TANGERANG, KOMPAS.com — Direktur PT Putra Rajawali Banjaran Nasrudin Zulkarnaen mengenal Ketua Komisi Pemberantasan Korupsi (nonaktif) Antasari Azhar sejak tahun 2007. Pada saat itu, Nasrudin mendekati Antasari untuk mendapatkan promosi sebagai Deputi SDM dan Umum di PT Rajawali Nusantara Indonesia (RNI).
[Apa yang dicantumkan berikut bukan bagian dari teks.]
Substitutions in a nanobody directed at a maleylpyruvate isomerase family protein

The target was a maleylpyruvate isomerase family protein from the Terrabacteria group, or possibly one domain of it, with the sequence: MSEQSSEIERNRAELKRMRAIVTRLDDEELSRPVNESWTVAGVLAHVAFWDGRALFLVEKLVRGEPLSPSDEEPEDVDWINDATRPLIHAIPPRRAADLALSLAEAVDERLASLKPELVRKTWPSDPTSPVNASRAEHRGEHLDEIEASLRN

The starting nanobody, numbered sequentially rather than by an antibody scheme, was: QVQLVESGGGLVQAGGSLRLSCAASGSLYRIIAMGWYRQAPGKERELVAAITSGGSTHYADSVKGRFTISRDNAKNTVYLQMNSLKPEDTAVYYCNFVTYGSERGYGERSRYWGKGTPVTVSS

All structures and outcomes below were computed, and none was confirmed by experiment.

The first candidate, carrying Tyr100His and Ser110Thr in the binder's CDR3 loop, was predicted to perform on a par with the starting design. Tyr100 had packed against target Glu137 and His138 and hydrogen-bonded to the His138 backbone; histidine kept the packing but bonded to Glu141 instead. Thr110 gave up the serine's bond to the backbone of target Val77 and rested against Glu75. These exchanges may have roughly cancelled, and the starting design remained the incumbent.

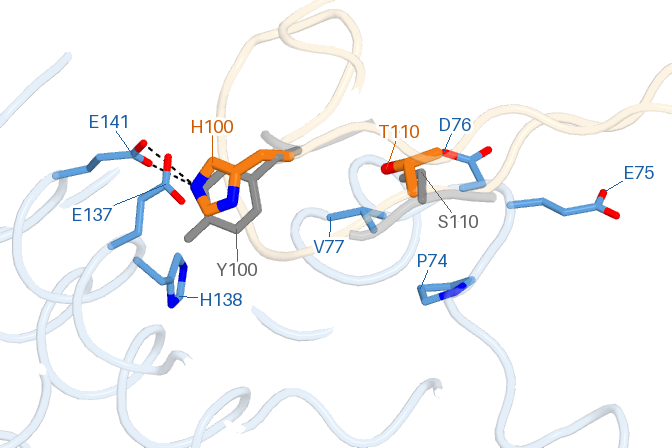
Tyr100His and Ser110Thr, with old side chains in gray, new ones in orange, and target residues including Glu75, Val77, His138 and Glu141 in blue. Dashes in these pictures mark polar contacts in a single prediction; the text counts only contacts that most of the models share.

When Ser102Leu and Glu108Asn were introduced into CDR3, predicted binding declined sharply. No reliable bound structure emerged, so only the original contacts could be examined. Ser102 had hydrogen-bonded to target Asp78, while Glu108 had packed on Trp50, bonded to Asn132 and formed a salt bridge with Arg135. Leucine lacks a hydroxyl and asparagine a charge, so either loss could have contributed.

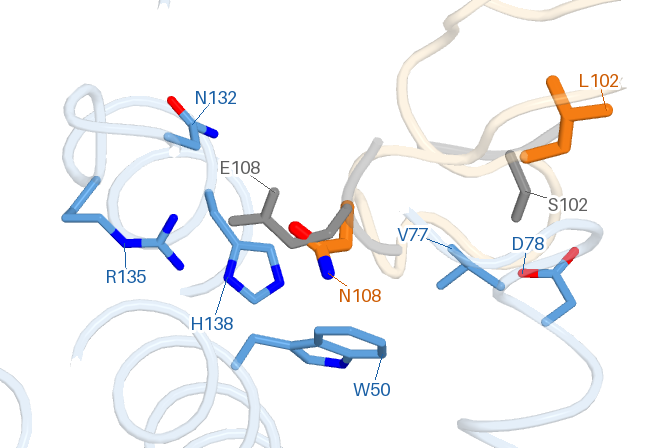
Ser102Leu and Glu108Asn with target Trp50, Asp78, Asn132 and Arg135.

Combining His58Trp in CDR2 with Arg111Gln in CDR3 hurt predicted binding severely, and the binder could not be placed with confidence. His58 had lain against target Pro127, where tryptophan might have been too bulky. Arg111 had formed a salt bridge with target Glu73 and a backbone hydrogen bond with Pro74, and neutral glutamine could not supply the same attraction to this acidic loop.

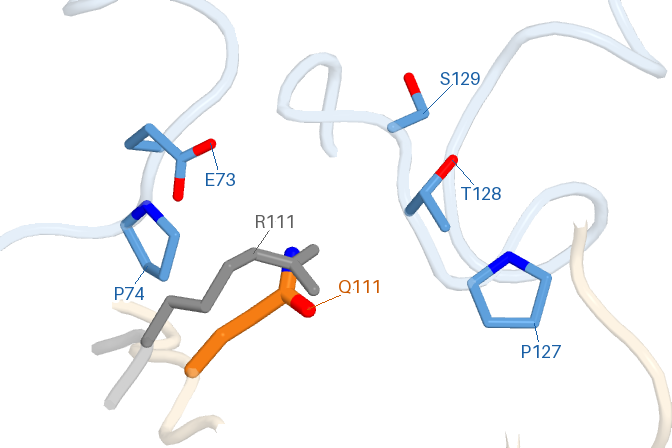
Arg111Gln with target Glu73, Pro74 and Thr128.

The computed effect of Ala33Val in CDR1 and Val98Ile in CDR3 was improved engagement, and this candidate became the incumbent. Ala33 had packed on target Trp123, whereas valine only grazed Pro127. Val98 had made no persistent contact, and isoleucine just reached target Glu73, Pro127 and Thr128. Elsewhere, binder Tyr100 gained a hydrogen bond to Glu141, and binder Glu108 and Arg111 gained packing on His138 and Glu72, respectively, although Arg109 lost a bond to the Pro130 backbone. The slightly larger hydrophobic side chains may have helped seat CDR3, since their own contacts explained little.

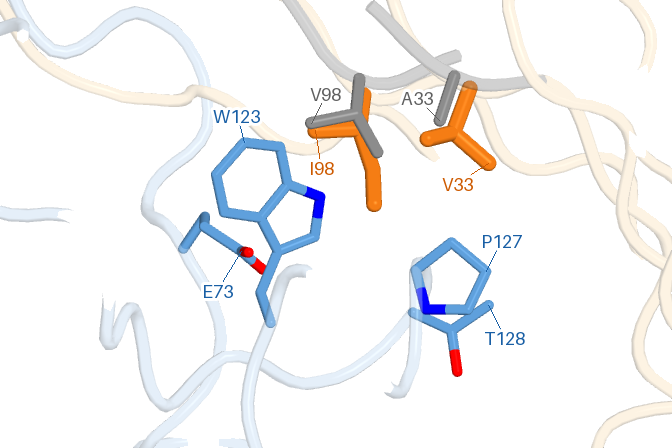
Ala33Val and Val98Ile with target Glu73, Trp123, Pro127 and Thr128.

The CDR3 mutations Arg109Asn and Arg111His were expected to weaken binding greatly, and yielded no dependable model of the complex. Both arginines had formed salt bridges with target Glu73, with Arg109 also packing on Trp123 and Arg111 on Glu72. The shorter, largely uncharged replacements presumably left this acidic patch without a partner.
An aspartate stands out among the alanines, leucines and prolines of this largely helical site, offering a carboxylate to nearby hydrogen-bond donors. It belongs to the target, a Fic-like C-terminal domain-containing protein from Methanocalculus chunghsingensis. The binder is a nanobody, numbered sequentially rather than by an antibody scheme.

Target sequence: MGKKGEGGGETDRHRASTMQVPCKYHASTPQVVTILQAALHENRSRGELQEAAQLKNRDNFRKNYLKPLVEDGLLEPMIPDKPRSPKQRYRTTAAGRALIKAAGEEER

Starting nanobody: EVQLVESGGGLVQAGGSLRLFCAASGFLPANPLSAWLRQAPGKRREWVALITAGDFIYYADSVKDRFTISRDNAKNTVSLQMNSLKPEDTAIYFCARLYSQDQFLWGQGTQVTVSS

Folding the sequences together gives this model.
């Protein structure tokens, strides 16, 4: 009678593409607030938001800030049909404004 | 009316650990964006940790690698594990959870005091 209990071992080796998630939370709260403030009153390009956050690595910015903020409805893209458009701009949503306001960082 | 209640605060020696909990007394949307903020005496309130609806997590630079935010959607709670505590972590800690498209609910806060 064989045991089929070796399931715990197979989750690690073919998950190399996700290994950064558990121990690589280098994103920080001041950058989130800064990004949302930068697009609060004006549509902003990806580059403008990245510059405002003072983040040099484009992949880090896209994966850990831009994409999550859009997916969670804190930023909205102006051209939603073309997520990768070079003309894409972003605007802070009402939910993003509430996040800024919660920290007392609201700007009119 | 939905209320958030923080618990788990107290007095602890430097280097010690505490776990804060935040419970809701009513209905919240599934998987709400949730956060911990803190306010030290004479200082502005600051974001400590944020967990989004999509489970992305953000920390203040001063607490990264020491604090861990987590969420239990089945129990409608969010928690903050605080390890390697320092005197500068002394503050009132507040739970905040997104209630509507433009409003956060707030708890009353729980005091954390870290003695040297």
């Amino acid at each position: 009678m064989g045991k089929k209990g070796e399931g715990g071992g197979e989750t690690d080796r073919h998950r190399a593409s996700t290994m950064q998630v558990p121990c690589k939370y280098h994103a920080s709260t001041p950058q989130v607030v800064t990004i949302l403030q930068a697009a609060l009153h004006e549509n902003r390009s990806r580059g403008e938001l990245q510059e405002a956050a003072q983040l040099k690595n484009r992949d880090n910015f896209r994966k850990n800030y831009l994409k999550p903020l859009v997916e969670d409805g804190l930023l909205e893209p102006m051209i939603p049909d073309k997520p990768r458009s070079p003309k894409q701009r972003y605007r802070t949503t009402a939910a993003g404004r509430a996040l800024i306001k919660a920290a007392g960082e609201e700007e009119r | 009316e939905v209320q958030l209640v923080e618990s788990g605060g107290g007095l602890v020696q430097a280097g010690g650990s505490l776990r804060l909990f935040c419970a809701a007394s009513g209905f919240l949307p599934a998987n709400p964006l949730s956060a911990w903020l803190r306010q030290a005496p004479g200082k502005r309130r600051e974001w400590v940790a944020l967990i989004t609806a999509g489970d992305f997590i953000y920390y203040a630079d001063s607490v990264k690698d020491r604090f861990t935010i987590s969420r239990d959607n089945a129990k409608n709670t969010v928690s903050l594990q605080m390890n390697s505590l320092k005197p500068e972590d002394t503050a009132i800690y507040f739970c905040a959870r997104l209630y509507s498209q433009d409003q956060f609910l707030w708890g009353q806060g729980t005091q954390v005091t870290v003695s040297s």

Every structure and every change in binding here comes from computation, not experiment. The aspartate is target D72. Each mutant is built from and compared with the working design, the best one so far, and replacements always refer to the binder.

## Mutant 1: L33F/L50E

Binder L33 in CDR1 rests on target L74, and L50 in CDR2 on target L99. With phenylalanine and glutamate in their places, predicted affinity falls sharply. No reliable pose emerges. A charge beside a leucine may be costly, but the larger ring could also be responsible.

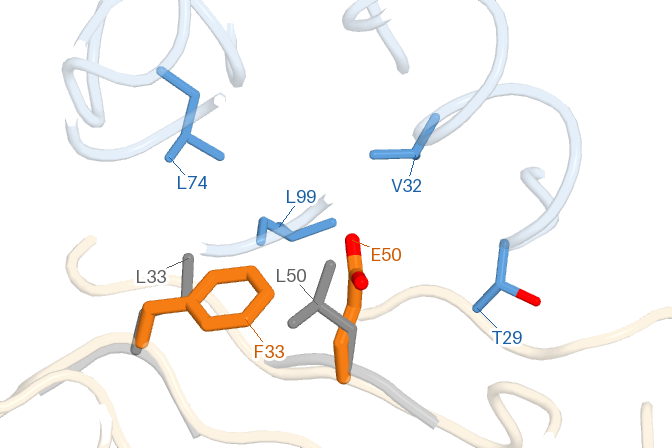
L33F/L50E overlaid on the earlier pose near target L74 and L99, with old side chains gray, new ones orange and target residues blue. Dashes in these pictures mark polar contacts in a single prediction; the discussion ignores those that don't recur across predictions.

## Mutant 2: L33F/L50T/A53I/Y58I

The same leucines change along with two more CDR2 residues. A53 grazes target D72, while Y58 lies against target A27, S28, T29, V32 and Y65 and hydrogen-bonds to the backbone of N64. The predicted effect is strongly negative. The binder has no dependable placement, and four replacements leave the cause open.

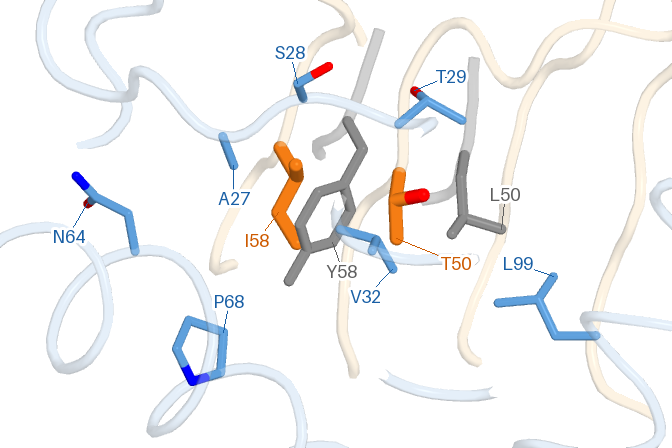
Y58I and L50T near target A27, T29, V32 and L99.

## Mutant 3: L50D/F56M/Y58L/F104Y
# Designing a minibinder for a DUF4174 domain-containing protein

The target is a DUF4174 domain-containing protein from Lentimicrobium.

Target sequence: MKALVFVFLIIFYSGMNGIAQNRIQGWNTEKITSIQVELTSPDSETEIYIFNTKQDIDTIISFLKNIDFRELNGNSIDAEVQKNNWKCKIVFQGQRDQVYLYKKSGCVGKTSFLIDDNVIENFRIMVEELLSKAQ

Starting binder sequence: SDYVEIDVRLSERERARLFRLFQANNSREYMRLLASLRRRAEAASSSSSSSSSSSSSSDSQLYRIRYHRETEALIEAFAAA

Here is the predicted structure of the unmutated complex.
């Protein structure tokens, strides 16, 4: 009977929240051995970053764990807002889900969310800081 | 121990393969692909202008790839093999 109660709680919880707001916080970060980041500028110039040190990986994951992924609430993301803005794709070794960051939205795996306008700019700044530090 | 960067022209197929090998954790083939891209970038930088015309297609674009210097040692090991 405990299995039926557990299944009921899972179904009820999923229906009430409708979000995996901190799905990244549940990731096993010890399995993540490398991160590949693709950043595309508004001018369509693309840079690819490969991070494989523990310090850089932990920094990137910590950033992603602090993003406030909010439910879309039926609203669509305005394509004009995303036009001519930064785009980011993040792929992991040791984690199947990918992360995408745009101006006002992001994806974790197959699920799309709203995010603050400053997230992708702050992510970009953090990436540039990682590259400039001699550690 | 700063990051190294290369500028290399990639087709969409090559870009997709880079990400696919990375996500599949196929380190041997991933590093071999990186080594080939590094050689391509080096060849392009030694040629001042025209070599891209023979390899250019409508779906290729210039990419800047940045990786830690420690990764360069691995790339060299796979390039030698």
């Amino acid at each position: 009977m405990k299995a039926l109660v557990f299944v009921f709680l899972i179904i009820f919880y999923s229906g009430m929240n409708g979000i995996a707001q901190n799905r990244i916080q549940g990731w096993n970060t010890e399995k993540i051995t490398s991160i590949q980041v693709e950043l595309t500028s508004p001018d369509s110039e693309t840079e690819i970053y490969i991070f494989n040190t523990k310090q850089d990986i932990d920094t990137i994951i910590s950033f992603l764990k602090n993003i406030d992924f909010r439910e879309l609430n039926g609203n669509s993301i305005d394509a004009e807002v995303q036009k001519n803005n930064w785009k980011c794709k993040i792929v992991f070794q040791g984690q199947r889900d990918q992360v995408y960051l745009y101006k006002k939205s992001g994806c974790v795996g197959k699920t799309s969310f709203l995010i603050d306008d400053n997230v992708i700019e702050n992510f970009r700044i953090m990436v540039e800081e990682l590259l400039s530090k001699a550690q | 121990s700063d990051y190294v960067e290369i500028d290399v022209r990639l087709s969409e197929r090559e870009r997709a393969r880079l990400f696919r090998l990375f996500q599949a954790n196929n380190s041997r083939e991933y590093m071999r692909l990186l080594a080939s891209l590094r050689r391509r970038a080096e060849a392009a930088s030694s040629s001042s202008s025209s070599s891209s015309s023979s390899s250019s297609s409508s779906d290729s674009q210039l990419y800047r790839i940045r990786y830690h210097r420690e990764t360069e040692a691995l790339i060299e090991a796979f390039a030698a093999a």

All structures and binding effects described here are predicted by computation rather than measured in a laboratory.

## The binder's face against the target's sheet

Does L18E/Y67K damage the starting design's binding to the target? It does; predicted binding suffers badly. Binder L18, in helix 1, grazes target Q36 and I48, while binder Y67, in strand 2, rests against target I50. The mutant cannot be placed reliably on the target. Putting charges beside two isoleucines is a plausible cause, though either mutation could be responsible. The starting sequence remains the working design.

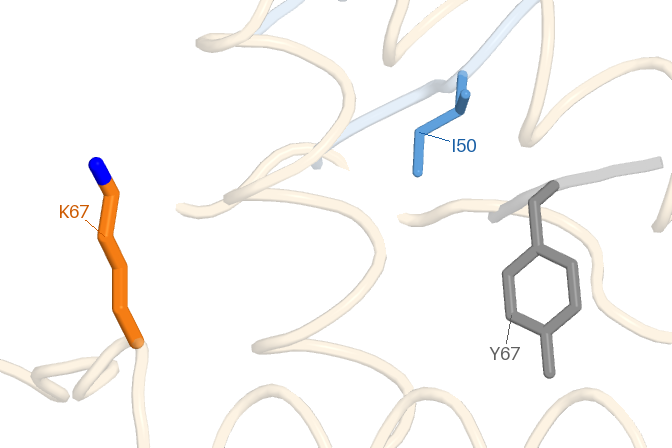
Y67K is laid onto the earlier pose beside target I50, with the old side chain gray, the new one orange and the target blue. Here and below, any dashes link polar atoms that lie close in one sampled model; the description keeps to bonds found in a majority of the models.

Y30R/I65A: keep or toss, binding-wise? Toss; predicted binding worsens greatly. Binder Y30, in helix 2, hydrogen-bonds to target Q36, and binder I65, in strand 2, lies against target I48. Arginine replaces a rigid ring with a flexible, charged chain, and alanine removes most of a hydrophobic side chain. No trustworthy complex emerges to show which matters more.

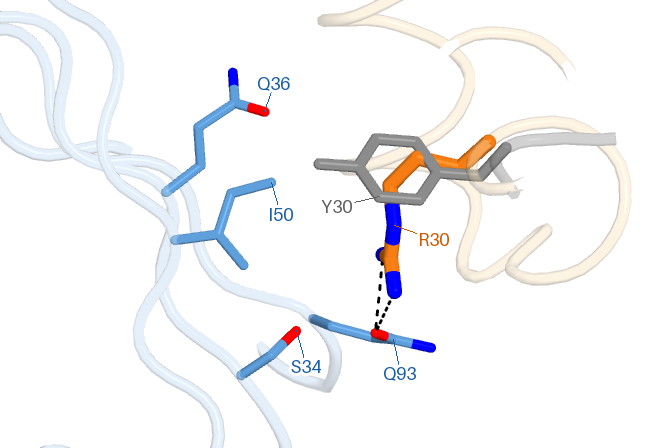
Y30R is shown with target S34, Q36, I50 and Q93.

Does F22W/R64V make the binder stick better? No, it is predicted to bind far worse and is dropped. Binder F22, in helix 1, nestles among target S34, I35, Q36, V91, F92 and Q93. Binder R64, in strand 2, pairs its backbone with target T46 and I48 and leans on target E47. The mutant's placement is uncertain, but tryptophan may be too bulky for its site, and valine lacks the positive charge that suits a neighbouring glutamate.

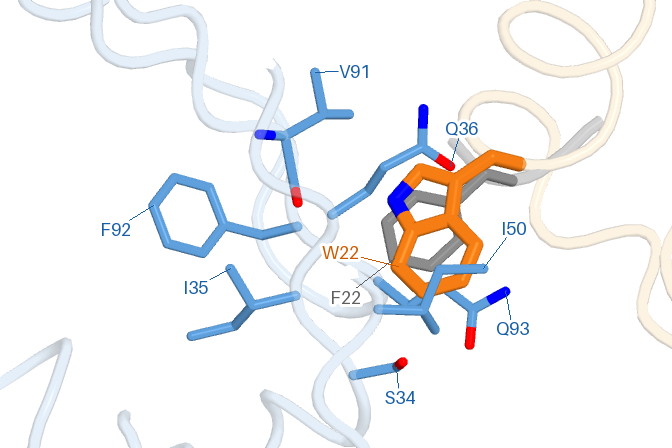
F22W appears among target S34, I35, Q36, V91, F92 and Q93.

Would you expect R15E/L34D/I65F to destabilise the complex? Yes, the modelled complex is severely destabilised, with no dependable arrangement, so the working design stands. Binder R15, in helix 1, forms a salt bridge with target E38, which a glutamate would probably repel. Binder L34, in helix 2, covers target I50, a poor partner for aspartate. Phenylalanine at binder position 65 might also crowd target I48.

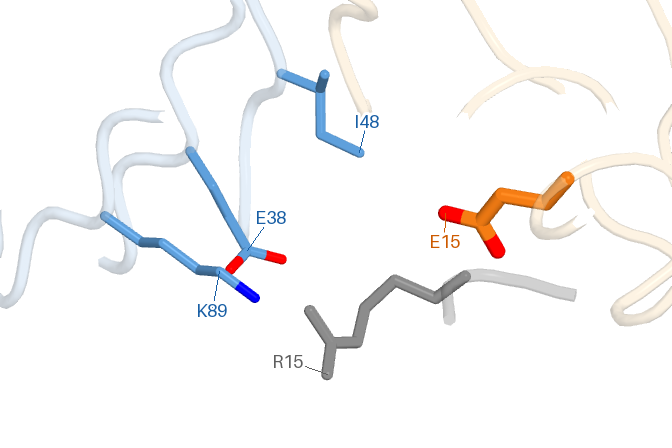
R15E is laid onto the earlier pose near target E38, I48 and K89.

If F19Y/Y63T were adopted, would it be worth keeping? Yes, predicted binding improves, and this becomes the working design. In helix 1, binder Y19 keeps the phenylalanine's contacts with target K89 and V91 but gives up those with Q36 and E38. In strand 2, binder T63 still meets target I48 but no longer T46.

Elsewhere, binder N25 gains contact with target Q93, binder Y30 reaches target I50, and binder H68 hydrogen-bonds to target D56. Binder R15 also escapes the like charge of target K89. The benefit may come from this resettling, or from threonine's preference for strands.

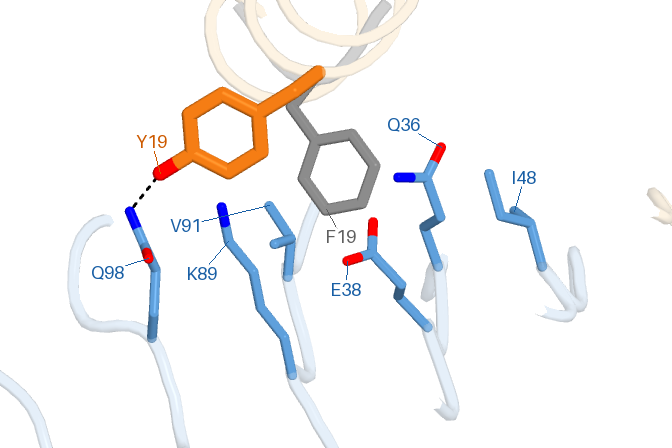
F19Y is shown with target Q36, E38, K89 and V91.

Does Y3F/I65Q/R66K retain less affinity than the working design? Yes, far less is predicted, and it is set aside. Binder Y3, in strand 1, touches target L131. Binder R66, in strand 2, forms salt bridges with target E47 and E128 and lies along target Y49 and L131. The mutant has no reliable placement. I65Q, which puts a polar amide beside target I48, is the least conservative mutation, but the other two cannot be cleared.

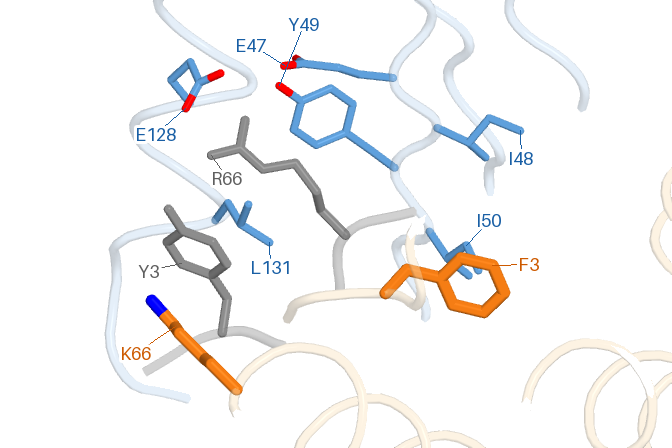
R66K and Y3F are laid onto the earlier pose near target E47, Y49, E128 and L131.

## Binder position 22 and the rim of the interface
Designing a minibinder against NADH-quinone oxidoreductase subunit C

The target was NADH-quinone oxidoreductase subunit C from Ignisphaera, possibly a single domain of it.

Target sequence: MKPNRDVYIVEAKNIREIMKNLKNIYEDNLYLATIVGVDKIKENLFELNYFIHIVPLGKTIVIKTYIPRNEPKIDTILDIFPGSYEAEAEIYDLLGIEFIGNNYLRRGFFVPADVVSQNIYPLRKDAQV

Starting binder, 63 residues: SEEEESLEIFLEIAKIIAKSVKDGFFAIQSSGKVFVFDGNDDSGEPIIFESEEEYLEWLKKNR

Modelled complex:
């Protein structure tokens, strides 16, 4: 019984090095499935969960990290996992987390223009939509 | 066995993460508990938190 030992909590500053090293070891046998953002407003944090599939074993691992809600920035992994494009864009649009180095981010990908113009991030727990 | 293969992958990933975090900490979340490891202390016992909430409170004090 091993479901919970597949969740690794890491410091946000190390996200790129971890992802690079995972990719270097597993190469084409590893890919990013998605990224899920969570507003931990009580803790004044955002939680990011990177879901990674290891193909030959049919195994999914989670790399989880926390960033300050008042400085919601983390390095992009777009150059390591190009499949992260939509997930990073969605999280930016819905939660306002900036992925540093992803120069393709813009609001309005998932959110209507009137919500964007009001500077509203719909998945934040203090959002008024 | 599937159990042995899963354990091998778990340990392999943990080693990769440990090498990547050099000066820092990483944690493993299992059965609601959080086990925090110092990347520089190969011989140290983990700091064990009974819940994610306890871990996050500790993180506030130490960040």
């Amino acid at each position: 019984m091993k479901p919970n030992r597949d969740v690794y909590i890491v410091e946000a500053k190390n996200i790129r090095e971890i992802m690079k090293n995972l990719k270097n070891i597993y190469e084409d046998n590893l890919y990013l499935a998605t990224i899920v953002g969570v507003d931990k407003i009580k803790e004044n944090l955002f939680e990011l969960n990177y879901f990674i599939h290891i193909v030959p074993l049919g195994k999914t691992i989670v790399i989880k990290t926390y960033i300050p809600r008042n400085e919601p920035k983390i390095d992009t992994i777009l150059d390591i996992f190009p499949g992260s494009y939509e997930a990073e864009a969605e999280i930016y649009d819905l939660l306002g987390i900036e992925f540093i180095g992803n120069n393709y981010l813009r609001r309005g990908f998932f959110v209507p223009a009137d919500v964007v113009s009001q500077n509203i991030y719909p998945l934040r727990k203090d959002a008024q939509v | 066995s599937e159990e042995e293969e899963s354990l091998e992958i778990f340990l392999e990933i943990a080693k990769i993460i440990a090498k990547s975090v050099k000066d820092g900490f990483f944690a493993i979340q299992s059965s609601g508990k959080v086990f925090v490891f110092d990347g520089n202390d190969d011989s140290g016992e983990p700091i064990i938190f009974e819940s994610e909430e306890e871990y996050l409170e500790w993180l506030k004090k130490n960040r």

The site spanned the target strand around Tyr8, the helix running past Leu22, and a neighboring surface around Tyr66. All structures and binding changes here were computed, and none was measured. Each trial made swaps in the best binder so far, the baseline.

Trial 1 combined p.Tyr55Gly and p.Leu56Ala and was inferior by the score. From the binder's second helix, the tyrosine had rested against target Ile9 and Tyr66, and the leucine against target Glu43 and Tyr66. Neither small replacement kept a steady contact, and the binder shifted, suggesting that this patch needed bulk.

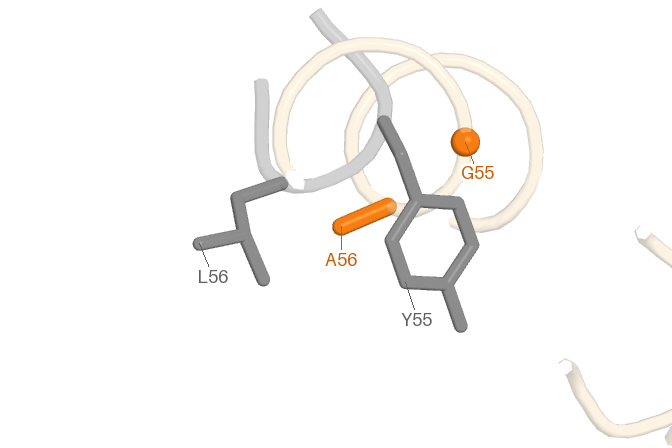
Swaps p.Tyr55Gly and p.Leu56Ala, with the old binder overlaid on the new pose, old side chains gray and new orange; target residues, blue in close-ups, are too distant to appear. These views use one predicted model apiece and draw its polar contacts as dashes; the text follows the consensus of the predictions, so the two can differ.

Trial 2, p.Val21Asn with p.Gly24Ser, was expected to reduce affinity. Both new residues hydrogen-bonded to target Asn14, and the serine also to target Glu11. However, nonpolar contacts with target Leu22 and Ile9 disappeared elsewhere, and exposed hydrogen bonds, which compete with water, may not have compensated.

"Pada saat itu pergantian menteri BUMN. Dia dipromosikan sebagai Deputi SDM dan Umum di RNI. Namun, di-pending. Lalu, dia minta tolong ke Pak Antasari. Dia melakukan pendekatan dengan Pak Antasari supaya bisa dapat promosi," ujar istri pertama Nasrudin, Sri Martuti, ketika bersidang dengan terdakwa Fransiscus dalam sidang di Pengadilan Negeri Tangerang, Senin (14/9).
Namun, Sri tidak mengetahui sejauh mana pendekatan tersebut. Sri kembali mendengar nama Antasari pada 9 Maret 2009. Nasrudin mengaku memiliki proyek bersama Antasari. Nasrudin berkonsultasi dengan Antasari terkait proyek tersebut.